*GOAL OF THE EXERCISE*:
For each line below that includes the string "position", show the whole line.

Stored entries
============
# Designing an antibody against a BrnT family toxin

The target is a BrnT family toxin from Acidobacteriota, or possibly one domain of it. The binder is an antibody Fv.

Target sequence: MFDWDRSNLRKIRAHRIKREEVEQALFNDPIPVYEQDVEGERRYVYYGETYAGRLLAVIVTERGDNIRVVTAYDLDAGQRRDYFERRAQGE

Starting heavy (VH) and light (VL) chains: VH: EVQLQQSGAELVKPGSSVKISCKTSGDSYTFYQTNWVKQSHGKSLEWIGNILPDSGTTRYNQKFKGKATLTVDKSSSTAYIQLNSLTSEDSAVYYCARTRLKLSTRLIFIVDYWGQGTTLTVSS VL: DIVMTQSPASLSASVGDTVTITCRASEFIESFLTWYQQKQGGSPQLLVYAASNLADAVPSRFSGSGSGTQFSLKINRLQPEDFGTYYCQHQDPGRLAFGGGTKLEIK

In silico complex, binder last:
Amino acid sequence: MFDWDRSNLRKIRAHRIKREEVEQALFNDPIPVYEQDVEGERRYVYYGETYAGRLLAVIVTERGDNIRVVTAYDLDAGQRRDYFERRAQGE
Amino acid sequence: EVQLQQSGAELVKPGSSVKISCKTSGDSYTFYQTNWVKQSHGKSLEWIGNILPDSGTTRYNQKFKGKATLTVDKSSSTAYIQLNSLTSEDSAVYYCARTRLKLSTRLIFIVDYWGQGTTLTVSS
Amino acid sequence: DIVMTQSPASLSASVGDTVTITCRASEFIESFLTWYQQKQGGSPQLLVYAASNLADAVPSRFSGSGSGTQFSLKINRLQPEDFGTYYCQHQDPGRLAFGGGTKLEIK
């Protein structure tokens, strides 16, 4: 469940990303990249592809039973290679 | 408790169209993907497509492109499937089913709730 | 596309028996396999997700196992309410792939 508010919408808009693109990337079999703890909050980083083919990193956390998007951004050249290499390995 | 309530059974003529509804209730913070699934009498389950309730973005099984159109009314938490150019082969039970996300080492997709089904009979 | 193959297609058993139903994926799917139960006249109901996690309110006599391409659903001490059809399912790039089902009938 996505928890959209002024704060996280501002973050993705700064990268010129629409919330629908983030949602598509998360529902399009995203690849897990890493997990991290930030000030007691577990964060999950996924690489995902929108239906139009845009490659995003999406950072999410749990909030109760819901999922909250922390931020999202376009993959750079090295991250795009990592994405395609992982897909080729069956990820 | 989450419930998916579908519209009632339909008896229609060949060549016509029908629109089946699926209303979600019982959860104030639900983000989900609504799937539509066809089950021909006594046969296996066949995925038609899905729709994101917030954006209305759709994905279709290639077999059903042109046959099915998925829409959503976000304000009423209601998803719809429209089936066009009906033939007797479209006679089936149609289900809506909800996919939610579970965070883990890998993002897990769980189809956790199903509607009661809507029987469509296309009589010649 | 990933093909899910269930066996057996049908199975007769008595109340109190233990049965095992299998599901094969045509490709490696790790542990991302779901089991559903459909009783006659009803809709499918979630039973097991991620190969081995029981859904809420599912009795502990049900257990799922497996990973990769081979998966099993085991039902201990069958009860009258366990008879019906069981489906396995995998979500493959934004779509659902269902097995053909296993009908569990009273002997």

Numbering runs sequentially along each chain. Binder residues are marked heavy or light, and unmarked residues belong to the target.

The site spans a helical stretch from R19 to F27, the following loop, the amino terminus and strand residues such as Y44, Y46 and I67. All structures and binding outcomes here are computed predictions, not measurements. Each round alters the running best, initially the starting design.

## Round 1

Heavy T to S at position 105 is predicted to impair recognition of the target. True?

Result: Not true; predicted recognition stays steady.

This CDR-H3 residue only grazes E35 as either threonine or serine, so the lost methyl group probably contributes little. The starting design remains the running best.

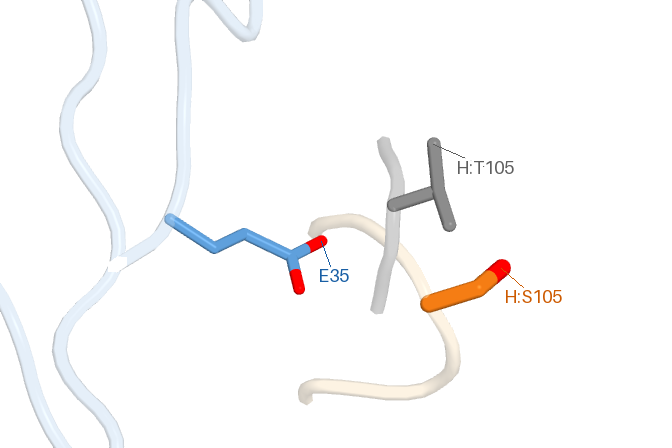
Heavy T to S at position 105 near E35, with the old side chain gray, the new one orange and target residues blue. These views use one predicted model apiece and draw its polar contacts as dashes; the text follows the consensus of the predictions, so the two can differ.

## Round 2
============
*THE ANSWER*:
Heavy T to S at position 105 is predicted to impair recognition of the target. True?
Heavy T to S at position 105 near E35, with the old side chain gray, the new one orange and target residues blue. These views use one predicted model apiece and draw its polar contacts as dashes; the text follows the consensus of the predictions, so the two can differ.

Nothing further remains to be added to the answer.